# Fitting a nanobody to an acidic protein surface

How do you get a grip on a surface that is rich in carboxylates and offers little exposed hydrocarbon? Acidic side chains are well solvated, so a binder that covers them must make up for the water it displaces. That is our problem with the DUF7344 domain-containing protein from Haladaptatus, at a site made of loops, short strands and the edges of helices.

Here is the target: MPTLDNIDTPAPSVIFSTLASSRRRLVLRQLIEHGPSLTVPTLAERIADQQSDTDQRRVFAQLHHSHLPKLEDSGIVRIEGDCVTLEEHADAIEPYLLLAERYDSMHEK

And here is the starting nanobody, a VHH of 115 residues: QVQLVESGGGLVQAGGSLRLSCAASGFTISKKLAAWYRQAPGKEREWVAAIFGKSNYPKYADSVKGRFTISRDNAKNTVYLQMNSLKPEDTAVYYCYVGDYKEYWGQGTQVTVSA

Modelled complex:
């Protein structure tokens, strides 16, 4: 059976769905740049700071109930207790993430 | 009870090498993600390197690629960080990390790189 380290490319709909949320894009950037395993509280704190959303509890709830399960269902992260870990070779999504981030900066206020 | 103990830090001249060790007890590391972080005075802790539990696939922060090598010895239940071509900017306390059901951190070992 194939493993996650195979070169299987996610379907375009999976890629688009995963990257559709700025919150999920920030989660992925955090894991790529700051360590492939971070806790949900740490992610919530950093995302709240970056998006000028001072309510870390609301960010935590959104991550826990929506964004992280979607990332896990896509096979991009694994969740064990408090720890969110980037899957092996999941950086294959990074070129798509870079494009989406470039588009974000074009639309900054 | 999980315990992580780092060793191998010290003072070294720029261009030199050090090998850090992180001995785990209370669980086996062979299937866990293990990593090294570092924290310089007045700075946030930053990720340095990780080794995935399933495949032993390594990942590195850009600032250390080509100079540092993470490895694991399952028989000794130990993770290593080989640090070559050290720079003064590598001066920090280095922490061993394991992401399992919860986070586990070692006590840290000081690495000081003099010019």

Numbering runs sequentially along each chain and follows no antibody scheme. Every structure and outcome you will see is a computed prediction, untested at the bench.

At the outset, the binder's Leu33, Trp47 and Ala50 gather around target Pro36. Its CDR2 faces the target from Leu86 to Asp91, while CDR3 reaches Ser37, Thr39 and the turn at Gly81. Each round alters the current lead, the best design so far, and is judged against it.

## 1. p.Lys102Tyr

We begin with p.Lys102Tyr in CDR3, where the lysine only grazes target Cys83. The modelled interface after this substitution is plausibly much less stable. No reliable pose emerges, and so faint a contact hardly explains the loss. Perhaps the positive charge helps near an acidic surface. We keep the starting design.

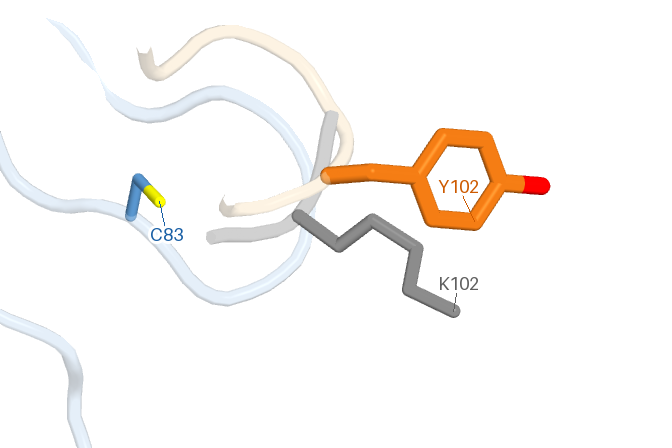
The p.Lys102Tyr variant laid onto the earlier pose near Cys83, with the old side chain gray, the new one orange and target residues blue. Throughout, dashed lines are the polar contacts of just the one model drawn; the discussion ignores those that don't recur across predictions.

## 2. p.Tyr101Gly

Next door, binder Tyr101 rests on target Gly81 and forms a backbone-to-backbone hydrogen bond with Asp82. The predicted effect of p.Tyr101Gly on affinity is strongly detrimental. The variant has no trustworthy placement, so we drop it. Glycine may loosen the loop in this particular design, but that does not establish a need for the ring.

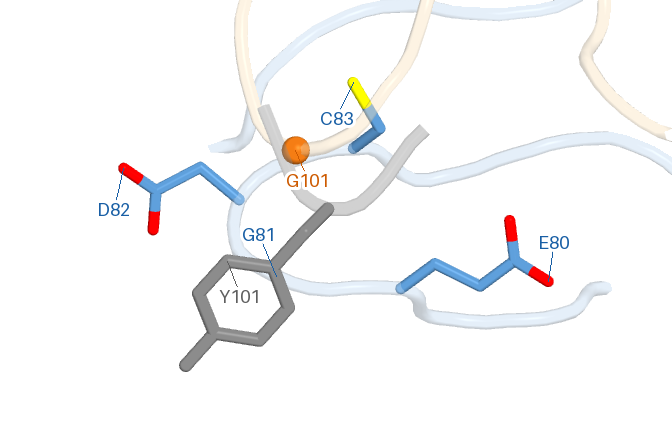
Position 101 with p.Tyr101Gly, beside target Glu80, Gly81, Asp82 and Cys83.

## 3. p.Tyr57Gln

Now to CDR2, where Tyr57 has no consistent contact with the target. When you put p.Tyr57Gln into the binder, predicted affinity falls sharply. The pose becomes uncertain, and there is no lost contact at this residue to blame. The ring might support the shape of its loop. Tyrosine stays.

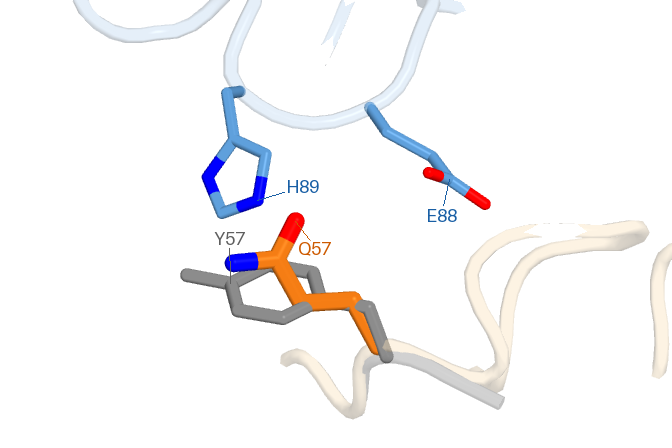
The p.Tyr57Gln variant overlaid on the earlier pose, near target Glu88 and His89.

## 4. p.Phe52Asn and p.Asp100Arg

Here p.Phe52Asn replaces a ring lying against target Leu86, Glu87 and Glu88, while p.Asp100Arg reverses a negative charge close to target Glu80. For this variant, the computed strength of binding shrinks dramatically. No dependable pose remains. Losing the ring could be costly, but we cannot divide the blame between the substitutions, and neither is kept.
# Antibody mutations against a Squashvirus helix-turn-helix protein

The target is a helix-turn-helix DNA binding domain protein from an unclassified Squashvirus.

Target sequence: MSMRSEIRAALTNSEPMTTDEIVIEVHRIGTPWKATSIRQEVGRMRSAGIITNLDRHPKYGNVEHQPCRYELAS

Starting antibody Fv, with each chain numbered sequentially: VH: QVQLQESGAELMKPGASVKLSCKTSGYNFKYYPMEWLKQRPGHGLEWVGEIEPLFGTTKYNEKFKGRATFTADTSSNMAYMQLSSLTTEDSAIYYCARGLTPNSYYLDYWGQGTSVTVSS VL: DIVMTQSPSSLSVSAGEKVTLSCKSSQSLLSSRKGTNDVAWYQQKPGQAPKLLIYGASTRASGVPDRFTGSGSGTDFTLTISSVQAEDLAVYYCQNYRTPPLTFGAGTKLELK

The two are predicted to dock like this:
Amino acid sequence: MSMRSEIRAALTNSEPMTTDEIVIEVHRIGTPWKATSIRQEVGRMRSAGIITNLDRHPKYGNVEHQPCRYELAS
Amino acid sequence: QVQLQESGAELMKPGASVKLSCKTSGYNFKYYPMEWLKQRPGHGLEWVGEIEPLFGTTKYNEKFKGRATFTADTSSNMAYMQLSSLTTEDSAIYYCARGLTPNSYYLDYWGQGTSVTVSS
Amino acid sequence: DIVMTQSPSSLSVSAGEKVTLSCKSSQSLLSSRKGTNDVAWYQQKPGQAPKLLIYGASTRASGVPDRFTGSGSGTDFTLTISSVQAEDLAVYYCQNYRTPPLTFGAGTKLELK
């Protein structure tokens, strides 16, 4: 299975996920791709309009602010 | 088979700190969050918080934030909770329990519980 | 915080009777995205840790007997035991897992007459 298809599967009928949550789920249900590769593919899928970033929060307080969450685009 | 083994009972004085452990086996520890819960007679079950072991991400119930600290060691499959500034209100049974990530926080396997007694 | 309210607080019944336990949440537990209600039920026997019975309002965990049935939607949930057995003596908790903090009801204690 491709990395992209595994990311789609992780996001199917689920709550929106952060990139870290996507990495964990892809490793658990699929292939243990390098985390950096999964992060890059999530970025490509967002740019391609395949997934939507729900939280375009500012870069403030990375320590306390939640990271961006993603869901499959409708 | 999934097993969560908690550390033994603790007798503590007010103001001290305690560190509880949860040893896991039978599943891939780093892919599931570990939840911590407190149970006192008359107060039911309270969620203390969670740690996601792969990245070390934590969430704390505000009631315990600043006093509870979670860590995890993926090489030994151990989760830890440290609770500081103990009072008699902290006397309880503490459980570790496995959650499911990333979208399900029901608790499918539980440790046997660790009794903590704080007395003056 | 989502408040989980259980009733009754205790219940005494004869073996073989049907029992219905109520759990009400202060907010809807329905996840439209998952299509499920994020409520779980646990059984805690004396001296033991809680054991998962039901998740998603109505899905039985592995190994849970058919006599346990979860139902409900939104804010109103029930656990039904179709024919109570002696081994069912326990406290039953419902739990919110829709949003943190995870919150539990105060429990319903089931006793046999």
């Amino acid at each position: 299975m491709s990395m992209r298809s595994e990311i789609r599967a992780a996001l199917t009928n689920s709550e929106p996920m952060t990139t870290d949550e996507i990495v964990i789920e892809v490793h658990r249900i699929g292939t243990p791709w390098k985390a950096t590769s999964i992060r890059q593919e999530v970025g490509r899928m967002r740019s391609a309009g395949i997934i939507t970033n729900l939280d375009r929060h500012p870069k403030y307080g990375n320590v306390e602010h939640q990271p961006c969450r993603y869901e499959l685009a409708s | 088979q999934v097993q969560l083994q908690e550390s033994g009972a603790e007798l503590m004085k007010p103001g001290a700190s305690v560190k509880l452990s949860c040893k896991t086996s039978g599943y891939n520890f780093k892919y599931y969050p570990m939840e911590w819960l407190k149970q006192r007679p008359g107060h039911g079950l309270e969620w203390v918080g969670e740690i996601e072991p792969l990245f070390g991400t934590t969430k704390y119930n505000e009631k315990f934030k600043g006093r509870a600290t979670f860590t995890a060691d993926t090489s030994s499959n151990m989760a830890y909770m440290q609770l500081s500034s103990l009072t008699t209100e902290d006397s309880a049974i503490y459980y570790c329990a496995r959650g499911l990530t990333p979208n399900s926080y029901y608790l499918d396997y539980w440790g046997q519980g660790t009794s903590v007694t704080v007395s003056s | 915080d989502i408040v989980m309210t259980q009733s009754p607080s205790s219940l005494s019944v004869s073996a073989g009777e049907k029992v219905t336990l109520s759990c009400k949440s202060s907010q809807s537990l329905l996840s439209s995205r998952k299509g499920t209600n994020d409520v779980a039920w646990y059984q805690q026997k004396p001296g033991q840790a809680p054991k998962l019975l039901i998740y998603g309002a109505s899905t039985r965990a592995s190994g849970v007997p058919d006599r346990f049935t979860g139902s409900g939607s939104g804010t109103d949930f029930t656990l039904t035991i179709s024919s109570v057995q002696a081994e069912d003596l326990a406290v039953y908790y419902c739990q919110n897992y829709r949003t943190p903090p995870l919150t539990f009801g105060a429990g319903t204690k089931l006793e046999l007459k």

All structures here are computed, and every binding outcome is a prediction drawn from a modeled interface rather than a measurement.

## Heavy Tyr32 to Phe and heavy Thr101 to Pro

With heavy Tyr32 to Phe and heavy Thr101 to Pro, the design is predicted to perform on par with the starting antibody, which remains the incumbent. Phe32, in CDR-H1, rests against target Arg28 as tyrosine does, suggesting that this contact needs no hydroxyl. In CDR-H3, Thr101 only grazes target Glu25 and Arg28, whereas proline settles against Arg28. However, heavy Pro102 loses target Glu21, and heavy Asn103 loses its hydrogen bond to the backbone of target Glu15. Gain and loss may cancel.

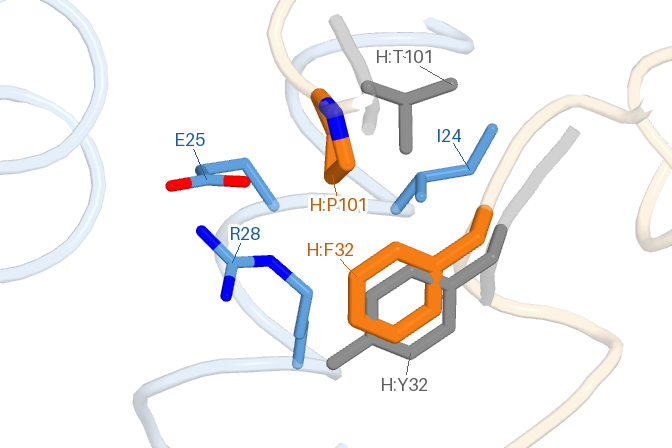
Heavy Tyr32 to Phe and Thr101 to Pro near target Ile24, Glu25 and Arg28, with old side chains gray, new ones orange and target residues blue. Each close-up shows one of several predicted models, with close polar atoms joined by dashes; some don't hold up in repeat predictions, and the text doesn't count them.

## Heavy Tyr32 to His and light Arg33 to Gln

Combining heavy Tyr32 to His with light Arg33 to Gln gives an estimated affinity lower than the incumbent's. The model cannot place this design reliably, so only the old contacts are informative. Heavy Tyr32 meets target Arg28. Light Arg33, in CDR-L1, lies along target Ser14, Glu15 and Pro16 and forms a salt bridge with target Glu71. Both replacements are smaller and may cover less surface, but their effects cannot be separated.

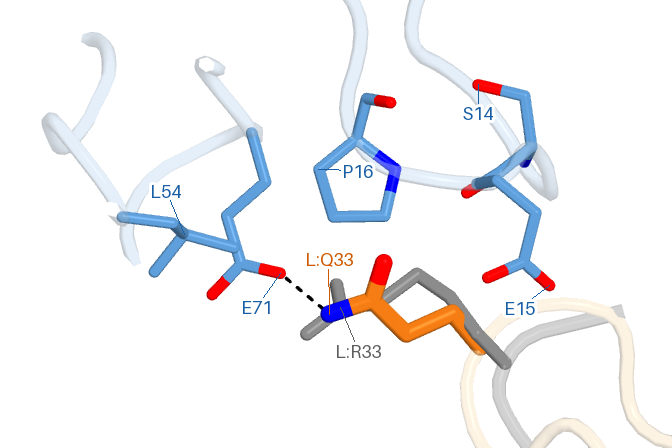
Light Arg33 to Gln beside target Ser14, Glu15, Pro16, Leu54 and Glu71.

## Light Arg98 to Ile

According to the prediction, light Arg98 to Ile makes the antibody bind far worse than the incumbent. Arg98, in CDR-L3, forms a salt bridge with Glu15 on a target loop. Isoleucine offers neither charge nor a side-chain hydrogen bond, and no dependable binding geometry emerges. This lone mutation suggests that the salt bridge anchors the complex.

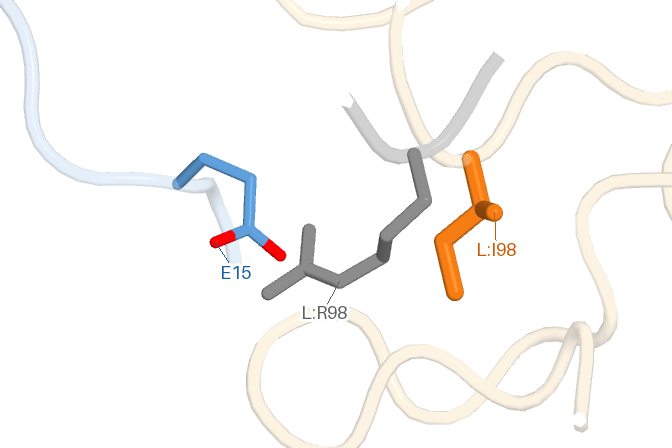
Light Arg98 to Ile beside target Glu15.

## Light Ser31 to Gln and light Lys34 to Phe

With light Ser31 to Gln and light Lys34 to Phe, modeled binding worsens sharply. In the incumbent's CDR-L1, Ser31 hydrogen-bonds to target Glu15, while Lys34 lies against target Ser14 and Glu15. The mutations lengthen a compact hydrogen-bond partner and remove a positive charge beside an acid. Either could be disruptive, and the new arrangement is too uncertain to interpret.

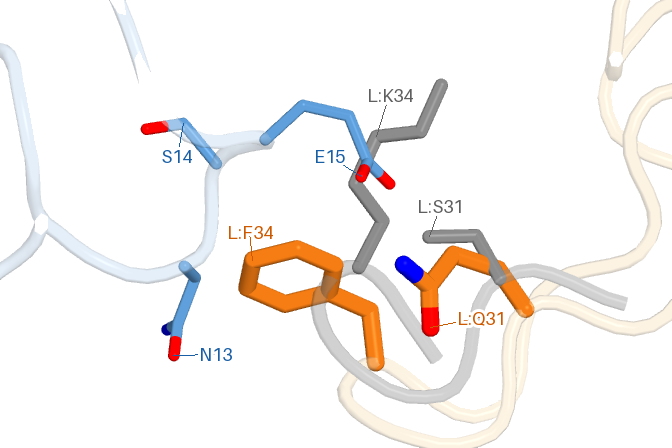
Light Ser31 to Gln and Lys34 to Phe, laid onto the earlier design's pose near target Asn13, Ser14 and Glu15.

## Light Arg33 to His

▶ Work request
In the entries above, how many lines hold the word "variant"? State the number and nothing else.

▶ Written solution
4